So ein Klärungsbedarf wurde nun auch (endlich) vom Gesetzgeber im Hinblick auf die Rechtmäßigkeit von virtuellen Betriebsratssitzungen und Beschlussfassungen gesehen. Die gesetzliche Neuregelung betrifft unter anderem aber auch zum Beispiel den Sprecherausschuss und die Einigungsstelle.
Mit der am 23. April 2020 abschließenden Beschlussfassung eines neuen § 129 BetrVG wird nun eine Regelung normiert, die klarstellt, dass digitale Sitzungen per Video- oder Telefonkonferenz zulässig sein können. Diese Neuregelung wurde am 23. April 2020 von Bundestag beschlossen und werden nach deren Verkündung im Bundesgesetzblatt mit Wirkung zum 1. März 2020 und befristet zum 31. Dezember 2020 in Kraft treten.
Das löst zwar grundsätzlich Probleme hinsichtlich der Rechtmäßigkeit von virtueller Betriebsratsarbeit, wirft gleichzeitig aber auch Fragen zur konkreten Umsetzung auf.
Im Einzelnen:
Hintergrund.
Bislang fehlte es im BetrVG an einer klaren gesetzliche Regelung dazu, ob Betriebsratssitzungen und Beschlussfassungen nur persönlich vor Ort oder auch digital – zum Beispiel durch eine Video- oder Telefonkonferenz - abgehalten werden kann. Vielfach wird argumentiert, dass sich aus § 30 S. 4 BetrVG und aus § 33 Abs. 1 S. 1 BetrVG ergibt, dass die physische Anwesenheit der Betriebsratsmitglieder sowohl während der Sitzung als auch während der Beschlussfassung notwendig sei.
Die Notwendigkeit von digitalen Sitzungen per Video- oder Telefonkonferenz ist aber nicht nur aufgrund der allgemein fortschreitenden Digitalisierung, sondern auch vor dem Hintergrund der Corona-Krise gegeben.

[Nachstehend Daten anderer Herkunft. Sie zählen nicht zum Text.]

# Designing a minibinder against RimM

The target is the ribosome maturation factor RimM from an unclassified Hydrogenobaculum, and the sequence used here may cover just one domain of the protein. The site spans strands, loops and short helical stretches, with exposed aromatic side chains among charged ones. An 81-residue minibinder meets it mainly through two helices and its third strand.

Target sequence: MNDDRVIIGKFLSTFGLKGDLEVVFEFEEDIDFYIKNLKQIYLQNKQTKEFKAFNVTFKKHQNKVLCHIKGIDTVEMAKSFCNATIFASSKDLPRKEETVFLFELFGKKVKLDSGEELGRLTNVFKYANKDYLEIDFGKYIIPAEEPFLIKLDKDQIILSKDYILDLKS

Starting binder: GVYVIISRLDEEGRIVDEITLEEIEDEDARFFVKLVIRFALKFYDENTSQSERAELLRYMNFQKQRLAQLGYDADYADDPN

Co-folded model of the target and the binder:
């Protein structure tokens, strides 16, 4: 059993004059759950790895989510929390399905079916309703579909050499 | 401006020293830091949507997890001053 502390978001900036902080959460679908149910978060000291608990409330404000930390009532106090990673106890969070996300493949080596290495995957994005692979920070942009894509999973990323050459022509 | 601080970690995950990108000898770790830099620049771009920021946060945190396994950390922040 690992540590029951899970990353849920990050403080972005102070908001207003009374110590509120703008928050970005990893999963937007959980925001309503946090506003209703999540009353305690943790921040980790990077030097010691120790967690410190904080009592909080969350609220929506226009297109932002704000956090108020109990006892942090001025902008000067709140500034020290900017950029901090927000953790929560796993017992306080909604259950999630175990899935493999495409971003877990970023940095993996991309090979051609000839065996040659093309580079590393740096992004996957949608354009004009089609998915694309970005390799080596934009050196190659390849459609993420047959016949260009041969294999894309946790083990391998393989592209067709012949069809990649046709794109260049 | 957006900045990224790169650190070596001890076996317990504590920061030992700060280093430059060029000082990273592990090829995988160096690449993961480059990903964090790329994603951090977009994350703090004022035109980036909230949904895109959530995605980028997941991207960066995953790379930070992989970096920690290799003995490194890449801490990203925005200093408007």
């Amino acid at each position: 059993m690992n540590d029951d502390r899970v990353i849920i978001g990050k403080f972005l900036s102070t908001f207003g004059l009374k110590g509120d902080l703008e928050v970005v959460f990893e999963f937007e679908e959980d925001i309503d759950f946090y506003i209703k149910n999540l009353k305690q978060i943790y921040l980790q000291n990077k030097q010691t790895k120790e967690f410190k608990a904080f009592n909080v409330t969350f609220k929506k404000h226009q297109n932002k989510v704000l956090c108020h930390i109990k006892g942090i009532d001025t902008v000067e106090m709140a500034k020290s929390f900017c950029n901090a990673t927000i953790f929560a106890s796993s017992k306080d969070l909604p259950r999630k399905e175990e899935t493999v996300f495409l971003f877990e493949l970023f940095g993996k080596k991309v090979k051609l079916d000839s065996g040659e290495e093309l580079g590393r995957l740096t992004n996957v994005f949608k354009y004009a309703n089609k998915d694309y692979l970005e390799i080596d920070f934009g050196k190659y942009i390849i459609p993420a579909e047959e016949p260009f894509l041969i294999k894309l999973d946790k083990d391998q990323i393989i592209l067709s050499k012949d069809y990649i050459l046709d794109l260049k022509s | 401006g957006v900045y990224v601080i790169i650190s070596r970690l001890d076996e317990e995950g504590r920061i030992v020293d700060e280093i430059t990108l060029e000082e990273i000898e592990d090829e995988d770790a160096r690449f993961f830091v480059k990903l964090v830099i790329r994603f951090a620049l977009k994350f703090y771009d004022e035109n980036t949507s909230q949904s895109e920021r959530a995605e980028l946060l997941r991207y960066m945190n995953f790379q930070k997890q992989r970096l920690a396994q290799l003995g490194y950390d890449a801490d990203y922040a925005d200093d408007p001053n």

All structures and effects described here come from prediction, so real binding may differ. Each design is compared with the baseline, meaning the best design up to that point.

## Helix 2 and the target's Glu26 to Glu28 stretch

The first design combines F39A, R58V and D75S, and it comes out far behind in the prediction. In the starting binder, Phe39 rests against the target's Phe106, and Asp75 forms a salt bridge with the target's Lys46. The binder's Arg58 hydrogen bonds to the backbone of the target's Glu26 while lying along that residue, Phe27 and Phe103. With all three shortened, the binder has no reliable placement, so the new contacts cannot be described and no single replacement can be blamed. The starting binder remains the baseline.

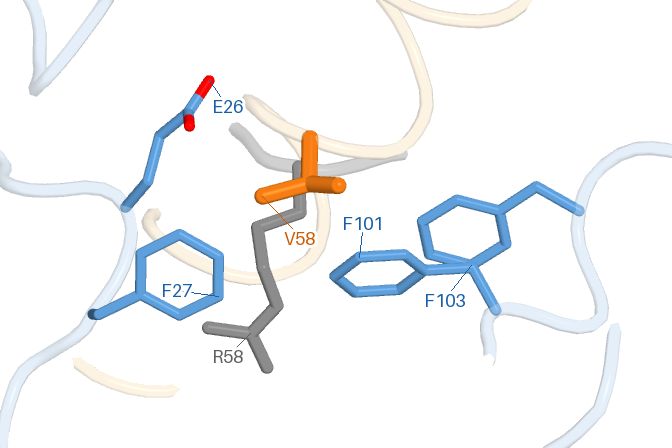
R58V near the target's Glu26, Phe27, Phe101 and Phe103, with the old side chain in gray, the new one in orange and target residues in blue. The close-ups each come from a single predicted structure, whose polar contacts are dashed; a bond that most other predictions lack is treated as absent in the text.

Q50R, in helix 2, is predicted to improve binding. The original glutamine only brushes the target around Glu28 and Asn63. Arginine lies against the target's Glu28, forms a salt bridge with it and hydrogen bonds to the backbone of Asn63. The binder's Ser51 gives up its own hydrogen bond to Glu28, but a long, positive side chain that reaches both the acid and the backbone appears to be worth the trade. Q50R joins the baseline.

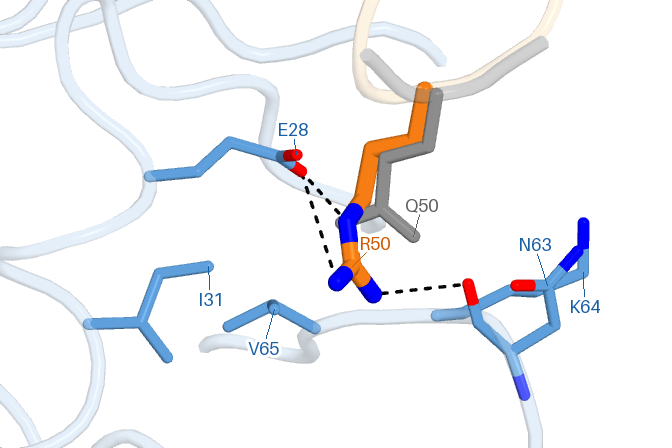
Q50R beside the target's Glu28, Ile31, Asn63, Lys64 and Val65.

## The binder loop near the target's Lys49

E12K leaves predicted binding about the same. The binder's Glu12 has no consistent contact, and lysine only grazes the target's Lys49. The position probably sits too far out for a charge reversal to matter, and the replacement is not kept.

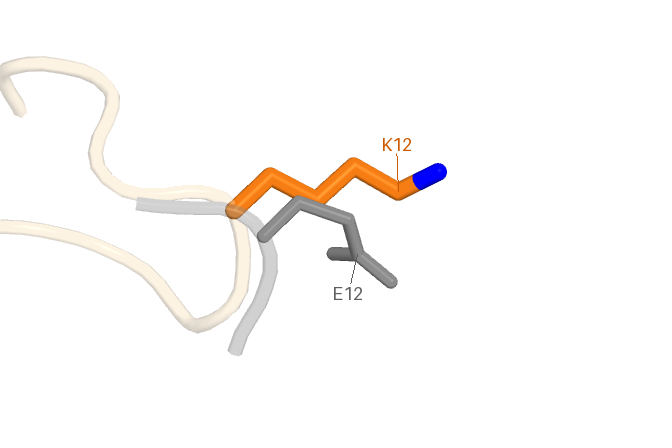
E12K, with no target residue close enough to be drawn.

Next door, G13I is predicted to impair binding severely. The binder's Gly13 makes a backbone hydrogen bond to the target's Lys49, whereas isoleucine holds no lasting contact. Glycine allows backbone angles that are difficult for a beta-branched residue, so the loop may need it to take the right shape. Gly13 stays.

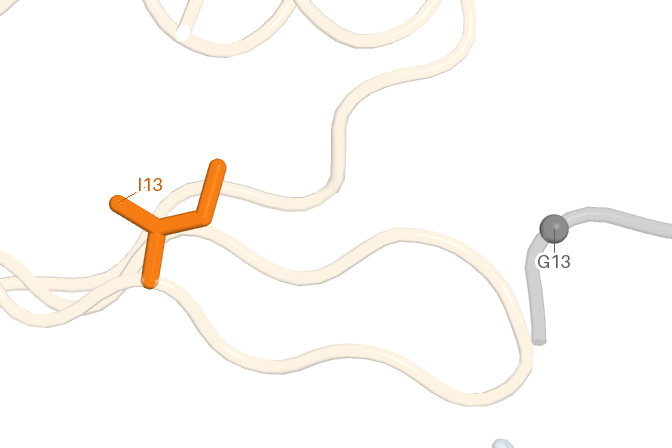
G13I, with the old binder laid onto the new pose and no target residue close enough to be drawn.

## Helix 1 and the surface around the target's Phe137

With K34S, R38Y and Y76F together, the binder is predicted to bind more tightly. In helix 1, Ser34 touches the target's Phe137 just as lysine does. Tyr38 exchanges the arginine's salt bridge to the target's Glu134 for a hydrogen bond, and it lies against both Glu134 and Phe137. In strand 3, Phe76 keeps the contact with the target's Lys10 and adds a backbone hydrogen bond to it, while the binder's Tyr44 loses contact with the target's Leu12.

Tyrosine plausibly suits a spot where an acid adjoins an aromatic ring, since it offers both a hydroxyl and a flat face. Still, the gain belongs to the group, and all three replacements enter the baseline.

Aus diesem Grund sind die Stimmen zur Abkehr von der bisherigen Gesetzesauslegung hin zur möglichen Durchführung von Sitzungen und Beschlüssen im Wege von Telefon- und Videokonferenzen lauter geworden, so dass sogar der aktuelle Arbeitsminister Herr Heil sich für die Durchführungen von Telefon- und Videokonferenzen im Rahmen der Betriebsratsarbeit aussprach.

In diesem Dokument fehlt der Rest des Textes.